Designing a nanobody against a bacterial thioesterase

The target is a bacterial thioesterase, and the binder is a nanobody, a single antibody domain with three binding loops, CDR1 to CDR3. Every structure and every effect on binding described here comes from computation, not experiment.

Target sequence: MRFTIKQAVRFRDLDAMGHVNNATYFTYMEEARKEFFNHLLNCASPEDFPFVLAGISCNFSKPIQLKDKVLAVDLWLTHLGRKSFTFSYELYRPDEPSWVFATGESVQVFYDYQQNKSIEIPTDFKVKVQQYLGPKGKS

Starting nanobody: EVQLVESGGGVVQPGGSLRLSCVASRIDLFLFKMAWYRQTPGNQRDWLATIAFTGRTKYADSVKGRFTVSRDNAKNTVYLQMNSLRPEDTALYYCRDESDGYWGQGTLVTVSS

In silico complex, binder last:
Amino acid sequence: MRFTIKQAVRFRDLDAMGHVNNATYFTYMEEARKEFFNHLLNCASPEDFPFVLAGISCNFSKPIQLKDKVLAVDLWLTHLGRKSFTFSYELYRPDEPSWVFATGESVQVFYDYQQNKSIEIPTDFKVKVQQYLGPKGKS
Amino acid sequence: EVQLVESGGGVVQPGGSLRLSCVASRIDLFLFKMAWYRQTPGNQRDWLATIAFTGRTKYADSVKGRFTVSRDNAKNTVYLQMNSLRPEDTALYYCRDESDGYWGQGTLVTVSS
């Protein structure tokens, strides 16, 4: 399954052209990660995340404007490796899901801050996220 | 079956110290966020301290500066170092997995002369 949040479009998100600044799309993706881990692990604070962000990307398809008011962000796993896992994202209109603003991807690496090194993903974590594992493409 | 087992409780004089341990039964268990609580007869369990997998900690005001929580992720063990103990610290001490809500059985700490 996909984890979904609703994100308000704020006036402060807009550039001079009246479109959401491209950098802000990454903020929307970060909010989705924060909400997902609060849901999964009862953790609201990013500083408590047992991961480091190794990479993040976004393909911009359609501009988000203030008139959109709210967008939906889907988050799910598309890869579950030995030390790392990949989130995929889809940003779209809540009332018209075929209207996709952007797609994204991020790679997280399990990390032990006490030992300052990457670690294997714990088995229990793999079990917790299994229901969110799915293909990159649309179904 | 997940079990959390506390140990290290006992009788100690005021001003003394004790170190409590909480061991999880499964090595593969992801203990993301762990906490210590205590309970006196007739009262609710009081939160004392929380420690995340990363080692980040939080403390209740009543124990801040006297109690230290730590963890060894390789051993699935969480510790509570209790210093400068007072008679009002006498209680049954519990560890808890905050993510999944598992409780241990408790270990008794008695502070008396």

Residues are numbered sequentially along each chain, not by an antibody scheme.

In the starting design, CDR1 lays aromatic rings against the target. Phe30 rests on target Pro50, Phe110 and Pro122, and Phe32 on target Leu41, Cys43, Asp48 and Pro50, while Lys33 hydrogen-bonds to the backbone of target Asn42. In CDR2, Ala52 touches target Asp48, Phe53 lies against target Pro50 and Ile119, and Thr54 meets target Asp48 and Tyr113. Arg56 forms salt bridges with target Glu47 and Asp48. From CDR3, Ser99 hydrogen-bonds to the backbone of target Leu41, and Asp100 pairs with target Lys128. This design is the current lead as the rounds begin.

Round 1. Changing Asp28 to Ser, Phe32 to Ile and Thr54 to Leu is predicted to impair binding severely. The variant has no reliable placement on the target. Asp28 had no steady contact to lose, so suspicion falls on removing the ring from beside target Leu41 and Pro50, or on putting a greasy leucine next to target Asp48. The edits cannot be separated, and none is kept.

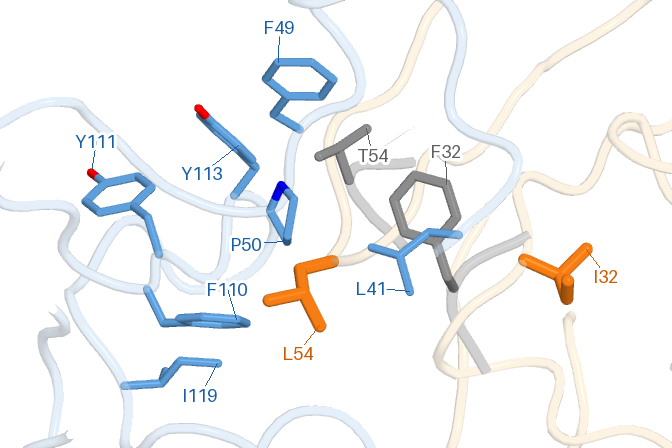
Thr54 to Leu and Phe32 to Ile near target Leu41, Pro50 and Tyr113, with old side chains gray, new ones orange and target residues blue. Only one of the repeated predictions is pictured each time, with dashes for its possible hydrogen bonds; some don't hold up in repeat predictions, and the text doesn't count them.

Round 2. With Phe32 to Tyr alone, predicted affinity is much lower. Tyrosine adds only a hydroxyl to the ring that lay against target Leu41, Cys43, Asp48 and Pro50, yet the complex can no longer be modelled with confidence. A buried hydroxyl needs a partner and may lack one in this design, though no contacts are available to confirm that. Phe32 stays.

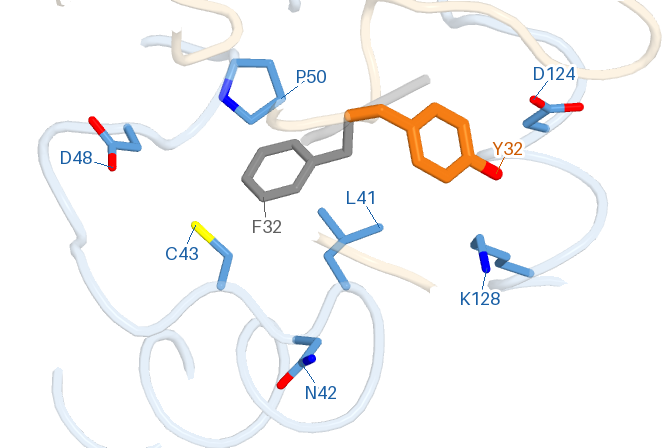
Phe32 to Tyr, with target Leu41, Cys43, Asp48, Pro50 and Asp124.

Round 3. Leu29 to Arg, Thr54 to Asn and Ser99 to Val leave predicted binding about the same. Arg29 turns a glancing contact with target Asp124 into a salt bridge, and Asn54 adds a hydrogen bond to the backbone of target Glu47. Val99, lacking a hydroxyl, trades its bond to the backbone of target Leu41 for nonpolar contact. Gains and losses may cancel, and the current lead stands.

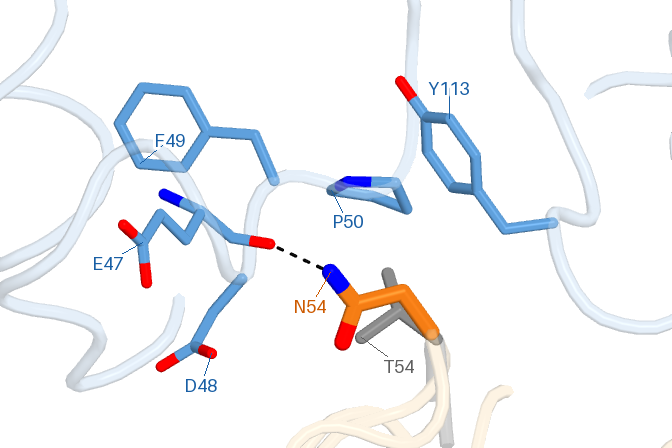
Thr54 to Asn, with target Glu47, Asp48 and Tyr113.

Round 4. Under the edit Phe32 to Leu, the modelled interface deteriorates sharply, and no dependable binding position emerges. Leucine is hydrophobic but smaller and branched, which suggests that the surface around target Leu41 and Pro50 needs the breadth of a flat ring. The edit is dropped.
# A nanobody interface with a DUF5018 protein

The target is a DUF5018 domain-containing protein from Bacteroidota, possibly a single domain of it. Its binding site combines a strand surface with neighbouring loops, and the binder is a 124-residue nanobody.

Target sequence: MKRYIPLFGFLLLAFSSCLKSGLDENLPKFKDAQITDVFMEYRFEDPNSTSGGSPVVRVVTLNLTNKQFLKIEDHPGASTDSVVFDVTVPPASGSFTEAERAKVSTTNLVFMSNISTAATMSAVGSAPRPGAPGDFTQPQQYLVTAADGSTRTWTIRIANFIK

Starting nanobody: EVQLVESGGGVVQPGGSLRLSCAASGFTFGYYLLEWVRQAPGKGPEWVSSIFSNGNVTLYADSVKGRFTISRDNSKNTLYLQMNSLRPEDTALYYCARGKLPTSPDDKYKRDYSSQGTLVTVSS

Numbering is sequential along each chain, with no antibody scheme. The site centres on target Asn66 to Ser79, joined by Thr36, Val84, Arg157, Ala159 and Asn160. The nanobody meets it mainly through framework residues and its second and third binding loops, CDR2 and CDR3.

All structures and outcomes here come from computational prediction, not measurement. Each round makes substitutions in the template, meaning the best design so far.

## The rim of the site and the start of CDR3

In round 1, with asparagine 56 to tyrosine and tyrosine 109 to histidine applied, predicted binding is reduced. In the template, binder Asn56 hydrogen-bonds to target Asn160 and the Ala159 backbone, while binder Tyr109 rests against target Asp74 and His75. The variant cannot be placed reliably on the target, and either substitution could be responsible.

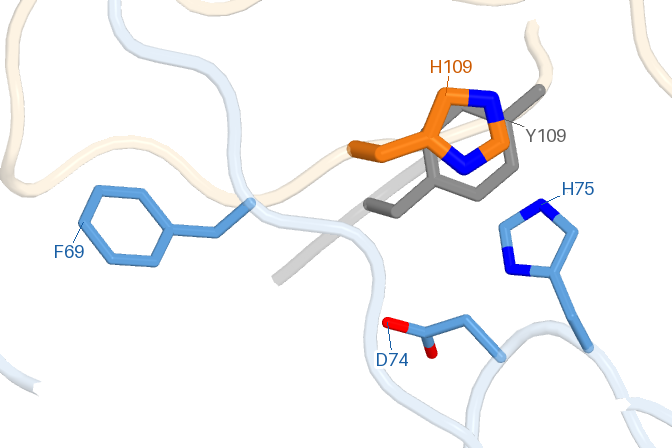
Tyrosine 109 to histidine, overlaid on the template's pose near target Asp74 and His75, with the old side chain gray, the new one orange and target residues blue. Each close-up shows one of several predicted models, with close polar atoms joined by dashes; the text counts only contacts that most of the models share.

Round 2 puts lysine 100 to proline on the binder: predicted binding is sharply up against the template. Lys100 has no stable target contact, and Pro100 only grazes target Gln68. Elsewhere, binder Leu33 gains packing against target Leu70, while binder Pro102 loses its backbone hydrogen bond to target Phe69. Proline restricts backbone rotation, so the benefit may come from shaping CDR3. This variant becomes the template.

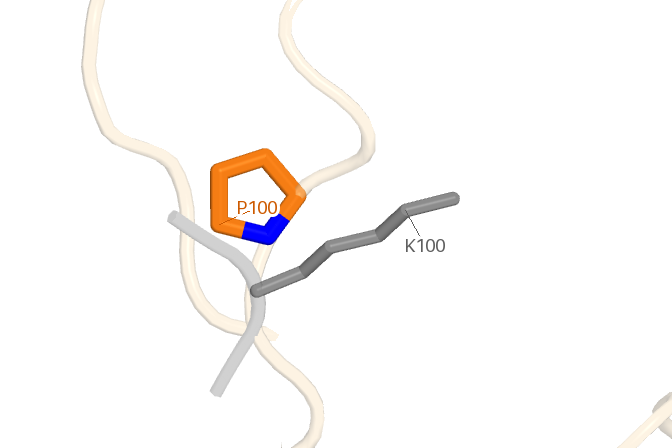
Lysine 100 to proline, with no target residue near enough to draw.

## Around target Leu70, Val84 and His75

##########

▶ [WORK REQUEST]:
Reproduce only this range: the first line of the data above through the line with "The target is a bacterial", both included, exactly as written.

▶ [WRITTEN RESPONSE]:
Designing a nanobody against a bacterial thioesterase

The target is a bacterial thioesterase, and the binder is a nanobody, a single antibody domain with three binding loops, CDR1 to CDR3. Every structure and every effect on binding described here comes from computation, not experiment.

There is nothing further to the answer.